Lo siguiente que recuerdo es el día en que nació mi hijo. Hay un intervalo de dos meses y medio que está escondido en las profundidades de mi mente, a salvo de mis reminiscencias. Me dijeron que se llama síndrome de estrés postraumático, pero mi explicación es más sencilla: cuando murió mi madre, yo morí con ella. Cuando nació mi hijo, yo renací con él. Entre un acontecimiento y el otro, solo fui una cáscara vacía.

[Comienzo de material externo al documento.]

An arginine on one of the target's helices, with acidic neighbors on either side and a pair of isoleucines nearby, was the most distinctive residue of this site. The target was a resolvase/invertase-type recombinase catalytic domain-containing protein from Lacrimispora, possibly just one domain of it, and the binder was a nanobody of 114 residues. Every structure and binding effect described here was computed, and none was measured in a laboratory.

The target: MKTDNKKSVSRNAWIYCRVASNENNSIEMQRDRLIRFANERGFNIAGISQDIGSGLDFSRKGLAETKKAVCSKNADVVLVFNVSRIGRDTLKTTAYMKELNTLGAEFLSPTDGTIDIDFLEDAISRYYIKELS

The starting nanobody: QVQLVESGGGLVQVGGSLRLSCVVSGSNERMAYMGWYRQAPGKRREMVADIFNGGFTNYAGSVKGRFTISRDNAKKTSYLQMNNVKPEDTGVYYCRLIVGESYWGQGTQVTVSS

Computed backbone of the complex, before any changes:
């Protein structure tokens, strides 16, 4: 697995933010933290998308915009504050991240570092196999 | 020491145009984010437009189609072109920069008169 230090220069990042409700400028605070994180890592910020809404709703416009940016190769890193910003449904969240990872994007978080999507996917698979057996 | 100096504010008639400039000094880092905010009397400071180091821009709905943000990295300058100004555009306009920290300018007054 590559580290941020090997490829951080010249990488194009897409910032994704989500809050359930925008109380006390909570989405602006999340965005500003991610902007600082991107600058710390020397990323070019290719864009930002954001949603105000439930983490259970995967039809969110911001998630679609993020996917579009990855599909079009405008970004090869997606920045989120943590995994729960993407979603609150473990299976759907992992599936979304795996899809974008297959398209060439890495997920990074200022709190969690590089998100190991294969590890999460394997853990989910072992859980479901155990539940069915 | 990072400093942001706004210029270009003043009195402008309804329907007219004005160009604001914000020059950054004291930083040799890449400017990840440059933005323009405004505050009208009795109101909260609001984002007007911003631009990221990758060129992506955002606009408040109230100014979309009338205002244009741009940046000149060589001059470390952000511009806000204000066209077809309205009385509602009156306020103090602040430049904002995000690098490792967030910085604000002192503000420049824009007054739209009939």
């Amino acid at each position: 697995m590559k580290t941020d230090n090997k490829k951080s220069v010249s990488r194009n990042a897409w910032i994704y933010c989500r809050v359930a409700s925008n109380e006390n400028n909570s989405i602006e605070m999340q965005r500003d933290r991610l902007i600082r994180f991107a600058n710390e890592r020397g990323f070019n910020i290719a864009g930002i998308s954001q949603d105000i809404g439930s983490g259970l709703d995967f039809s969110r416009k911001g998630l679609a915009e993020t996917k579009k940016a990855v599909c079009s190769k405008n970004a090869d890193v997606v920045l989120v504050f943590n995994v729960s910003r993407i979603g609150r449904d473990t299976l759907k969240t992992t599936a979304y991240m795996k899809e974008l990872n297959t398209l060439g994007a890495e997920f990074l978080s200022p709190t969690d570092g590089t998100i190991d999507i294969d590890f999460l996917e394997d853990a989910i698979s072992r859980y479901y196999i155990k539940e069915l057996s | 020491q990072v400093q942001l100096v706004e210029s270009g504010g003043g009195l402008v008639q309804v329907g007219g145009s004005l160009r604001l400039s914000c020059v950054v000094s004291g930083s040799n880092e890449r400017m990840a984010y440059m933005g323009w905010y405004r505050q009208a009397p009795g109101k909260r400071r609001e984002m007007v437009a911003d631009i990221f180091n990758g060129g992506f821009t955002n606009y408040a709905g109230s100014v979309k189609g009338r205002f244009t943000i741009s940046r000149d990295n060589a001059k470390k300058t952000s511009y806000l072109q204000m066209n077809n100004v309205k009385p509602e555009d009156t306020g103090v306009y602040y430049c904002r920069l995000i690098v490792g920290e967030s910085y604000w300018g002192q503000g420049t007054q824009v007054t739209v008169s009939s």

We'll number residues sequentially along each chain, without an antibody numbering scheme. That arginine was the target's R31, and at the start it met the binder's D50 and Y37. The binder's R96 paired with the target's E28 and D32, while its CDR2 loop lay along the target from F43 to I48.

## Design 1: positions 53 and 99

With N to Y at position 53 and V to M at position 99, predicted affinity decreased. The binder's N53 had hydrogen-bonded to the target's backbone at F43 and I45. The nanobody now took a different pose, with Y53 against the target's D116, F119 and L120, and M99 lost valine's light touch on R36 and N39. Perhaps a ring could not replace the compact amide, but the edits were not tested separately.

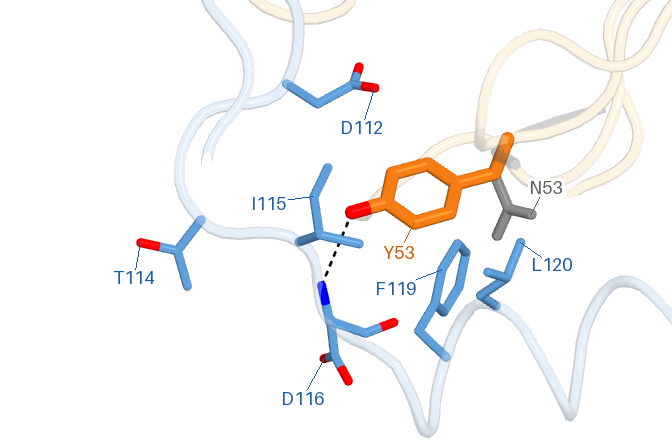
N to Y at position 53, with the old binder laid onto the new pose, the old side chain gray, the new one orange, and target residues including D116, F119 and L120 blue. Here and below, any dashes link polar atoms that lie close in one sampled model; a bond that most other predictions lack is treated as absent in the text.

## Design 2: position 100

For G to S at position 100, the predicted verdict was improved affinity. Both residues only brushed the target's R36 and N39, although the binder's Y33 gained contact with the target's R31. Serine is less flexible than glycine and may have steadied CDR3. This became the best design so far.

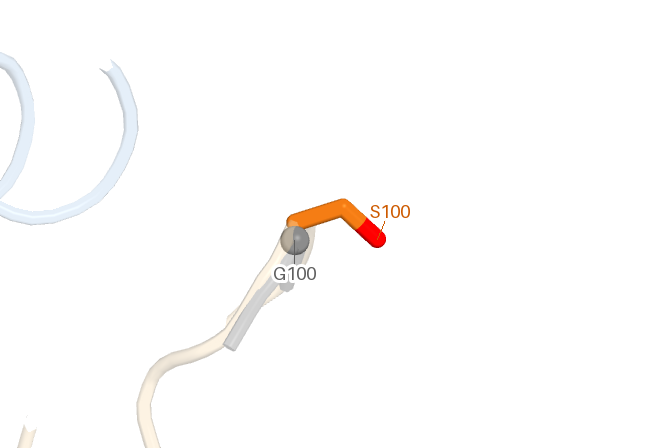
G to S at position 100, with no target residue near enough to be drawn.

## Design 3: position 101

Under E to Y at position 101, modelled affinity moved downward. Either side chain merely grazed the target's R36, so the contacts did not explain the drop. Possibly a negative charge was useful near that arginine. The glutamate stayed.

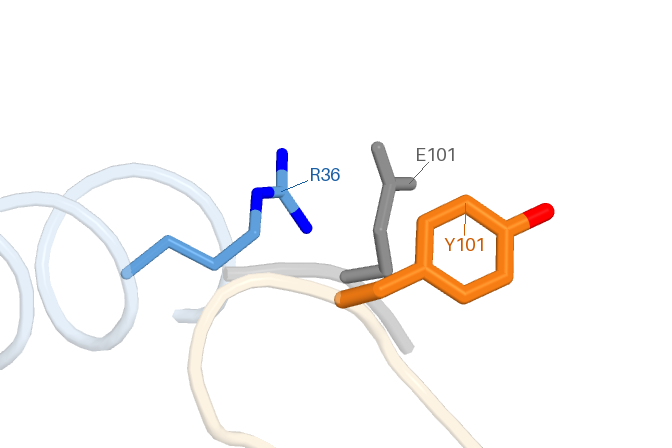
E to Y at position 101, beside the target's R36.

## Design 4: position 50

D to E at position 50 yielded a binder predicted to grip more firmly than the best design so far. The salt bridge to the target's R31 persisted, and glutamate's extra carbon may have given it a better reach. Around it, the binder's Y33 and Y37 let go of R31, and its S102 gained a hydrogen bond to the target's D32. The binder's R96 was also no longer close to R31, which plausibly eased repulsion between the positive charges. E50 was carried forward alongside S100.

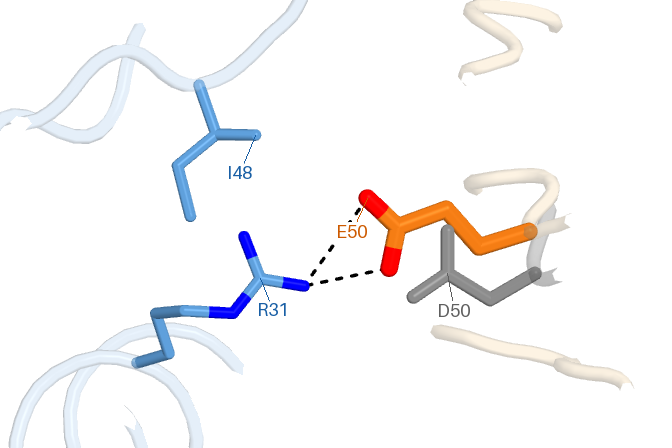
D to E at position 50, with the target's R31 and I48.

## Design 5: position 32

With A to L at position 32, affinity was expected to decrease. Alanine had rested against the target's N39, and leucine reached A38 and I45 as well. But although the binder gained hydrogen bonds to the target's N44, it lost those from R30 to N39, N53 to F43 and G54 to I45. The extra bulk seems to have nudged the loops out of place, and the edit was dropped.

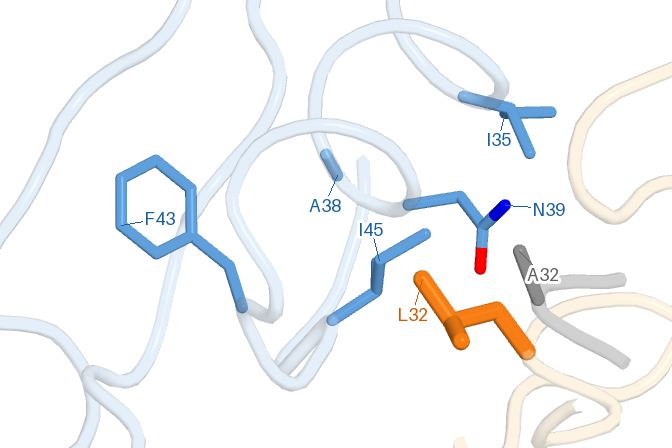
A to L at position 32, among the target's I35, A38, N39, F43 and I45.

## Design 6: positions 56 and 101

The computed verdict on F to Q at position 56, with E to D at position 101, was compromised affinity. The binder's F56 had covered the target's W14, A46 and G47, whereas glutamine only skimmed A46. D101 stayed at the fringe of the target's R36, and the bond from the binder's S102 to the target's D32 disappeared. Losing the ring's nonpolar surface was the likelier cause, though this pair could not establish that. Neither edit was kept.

No consigo contener las lágrimas cuando recuerdo a mi madre acariciando mi incipiente tripa de cuatro meses, saludando al nieto al que no llegó a conocer. Mi bebé, que hasta entonces había aleteado en mi interior como una mariposa, al notar la mano de su abuela respondió con dos toques bastante fuertes, como si llamara a la puerta. En ese momento, decidí que si le bautizábamos, mi madre sería su madrina. En cambio, el destino la eligió para que fuera su ángel de la guarda.
Esas dos almas, una que dejaba este mundo y otra que todavía no habitaba en él, tuvieron que cruzarse en algún lugar del plano astral y emitir chispas de luz, mientras cada una dejaba una huella indeleble en la otra. Lo sé porque a veces miro a mi hijo y veo las chispas de luz que ha traído consigo: el mismo gesto cuando se enfada, las mismas posturas imposibles para dormir, la misma forma (peculiar donde las haya) de tomar la sopa.
Nadie muere del todo mientras siga viviendo en el recuerdo de otra persona.
Tutto resta, y ella sabe lo que quiero decir.